I THINK this is more likely to be on eg hazel than oak, but it is a difficult one to be sure. These fruiting bodies are a bit dried out and shrunken, but you can just see the pimples on the upper surface.

The other complication is that Witches' Butter Exidia glandulosa or E. truncata has a rather confusing sister species which is similar but coalesces and is generally called Warlock's Butter, E. plana or E. nigrescens. It is probably impossible to tell the difference at this stage of desiccation. 

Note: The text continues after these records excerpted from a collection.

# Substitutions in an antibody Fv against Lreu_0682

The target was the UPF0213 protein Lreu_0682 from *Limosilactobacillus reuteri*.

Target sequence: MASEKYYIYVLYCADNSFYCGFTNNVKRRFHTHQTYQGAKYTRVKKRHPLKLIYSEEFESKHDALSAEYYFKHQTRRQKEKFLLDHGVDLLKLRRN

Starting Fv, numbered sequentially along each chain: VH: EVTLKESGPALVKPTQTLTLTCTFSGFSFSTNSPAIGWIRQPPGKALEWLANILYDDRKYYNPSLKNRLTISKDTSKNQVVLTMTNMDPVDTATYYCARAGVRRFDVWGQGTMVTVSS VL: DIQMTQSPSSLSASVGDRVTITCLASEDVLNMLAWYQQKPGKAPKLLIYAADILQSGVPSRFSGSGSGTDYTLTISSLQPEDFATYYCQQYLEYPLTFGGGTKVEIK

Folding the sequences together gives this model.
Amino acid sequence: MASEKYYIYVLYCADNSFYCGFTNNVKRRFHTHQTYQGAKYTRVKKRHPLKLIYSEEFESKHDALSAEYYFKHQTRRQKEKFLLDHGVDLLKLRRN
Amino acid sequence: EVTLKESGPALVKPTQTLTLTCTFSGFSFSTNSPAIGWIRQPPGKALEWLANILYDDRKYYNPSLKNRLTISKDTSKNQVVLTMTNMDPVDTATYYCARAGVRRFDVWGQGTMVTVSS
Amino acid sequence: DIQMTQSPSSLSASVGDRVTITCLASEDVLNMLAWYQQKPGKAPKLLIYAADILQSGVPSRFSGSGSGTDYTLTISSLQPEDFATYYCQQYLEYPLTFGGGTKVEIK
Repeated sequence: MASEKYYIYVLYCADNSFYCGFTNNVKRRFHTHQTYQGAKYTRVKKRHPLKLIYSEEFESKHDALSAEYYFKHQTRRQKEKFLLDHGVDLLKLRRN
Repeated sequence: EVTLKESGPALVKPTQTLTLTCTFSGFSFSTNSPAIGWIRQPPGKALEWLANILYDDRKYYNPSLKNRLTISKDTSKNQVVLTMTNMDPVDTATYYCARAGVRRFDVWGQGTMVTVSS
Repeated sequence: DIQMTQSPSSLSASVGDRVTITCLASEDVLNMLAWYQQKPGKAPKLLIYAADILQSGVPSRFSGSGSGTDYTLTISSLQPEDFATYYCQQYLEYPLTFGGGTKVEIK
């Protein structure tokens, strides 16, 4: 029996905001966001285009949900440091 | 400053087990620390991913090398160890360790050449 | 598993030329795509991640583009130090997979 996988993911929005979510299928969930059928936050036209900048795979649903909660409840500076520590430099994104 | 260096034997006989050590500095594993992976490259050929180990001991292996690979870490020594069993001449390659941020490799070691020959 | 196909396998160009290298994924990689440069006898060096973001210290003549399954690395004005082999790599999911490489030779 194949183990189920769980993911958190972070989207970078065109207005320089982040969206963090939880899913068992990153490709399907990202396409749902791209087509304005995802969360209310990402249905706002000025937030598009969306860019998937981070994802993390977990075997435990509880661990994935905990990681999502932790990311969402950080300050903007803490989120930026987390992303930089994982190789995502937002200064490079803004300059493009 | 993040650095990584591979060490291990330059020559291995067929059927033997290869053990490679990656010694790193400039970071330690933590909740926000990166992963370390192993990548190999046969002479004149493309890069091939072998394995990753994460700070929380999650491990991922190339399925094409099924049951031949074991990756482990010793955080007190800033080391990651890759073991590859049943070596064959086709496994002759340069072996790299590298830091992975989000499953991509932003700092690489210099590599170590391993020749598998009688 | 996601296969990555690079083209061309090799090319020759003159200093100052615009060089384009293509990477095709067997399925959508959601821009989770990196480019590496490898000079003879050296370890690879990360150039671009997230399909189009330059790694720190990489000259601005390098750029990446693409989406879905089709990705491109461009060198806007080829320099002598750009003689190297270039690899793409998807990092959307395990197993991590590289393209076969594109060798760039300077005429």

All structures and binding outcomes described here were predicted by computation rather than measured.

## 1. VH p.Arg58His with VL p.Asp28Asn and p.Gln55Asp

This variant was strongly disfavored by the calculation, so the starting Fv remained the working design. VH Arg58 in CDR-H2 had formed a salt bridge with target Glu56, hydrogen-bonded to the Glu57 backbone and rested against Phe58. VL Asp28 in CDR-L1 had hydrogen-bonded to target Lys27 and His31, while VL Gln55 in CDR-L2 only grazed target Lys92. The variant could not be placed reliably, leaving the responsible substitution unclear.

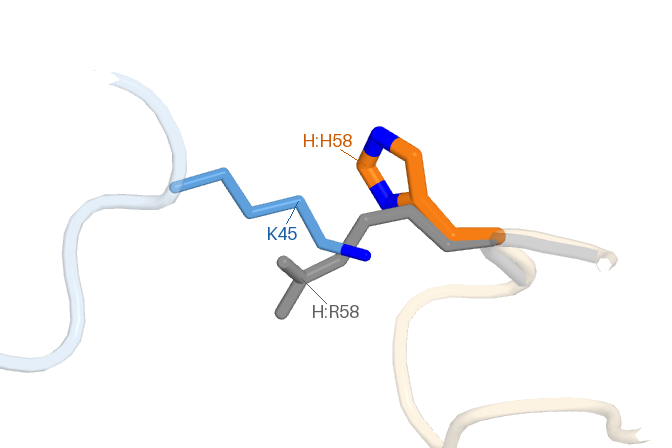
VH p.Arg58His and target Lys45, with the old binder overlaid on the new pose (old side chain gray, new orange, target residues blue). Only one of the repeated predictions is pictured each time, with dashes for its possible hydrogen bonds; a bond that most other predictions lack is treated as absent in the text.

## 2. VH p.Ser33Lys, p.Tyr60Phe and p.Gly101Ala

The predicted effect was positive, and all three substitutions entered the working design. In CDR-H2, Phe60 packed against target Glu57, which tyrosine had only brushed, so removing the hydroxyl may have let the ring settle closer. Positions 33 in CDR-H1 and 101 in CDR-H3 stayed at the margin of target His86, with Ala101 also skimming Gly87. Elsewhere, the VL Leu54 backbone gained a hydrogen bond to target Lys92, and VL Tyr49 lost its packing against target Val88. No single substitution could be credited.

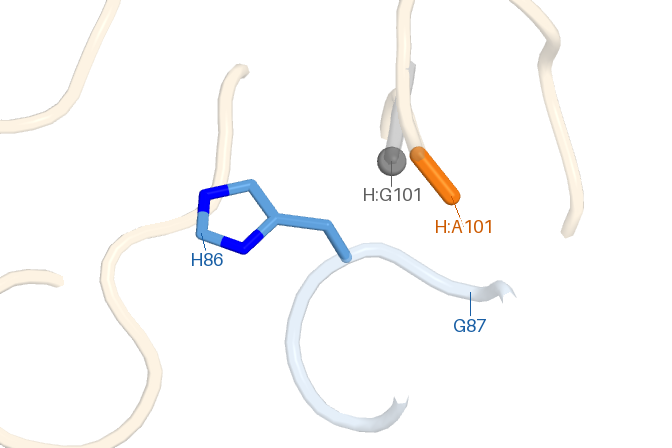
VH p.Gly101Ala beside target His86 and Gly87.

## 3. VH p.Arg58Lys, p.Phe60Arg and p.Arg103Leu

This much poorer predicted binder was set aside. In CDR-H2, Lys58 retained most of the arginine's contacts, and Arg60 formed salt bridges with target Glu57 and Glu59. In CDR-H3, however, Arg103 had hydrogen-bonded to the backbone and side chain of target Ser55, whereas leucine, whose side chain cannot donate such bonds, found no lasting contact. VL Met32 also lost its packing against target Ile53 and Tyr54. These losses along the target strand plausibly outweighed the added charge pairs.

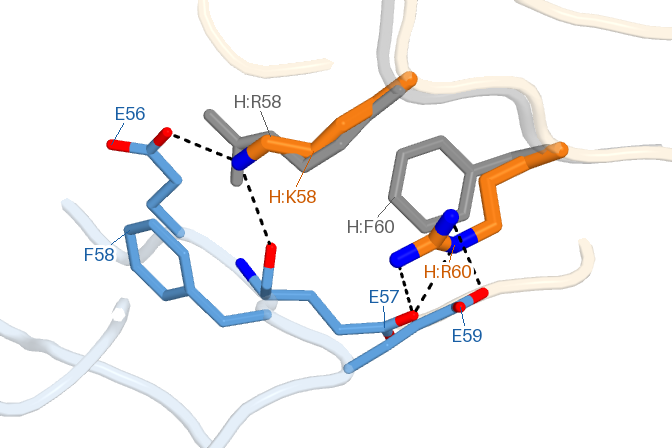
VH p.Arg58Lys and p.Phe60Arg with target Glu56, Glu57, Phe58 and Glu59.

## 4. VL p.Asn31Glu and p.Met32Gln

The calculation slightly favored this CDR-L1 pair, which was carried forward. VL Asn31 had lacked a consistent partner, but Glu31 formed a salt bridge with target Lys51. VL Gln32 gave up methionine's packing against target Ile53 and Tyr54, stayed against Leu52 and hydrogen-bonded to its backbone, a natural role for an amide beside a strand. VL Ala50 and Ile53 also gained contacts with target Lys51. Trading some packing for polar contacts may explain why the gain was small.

This next crust fungus was found on a fallen branch. It bears at least a superficial resemblance to some of the images of Steccherinum fimbriatum, supposedly common in Hampshire at least. But it doesn't seem to have the central "fruiting" area covered with minute spines of the larger patches often pictured.



Sunday 19 January 2020

Another crust in Dene Park, Antrodia albida I think


A "Pore-Crust"??

Possibly Antrodia albida, one of the commoner Antrodia species in the UK. Pores quite "polygonal" 1 mm or more across, tubes a few mm long, Slightly light brown or strong cream in main colour, whitish underneath the tubes and at the edges.







Thursday 16 January 2020

Fungi at Dene Park.


I was pointed in the direction of this lovely burst of sunshine by a friendly lady dog walker. I believe this is Yellow Brain, Yellow Trembler, Golden Jelly Fungus, Tremella. It is possibly Tremella mesenterica, rather than its sister species, Tremella aurantia. 

T. mesenterica is said to be the more "slimy" of the two, while T. aurantia is regarded as more matte.


This was quite an attractive pinkish crust fungus, which I haven't tracked down yet.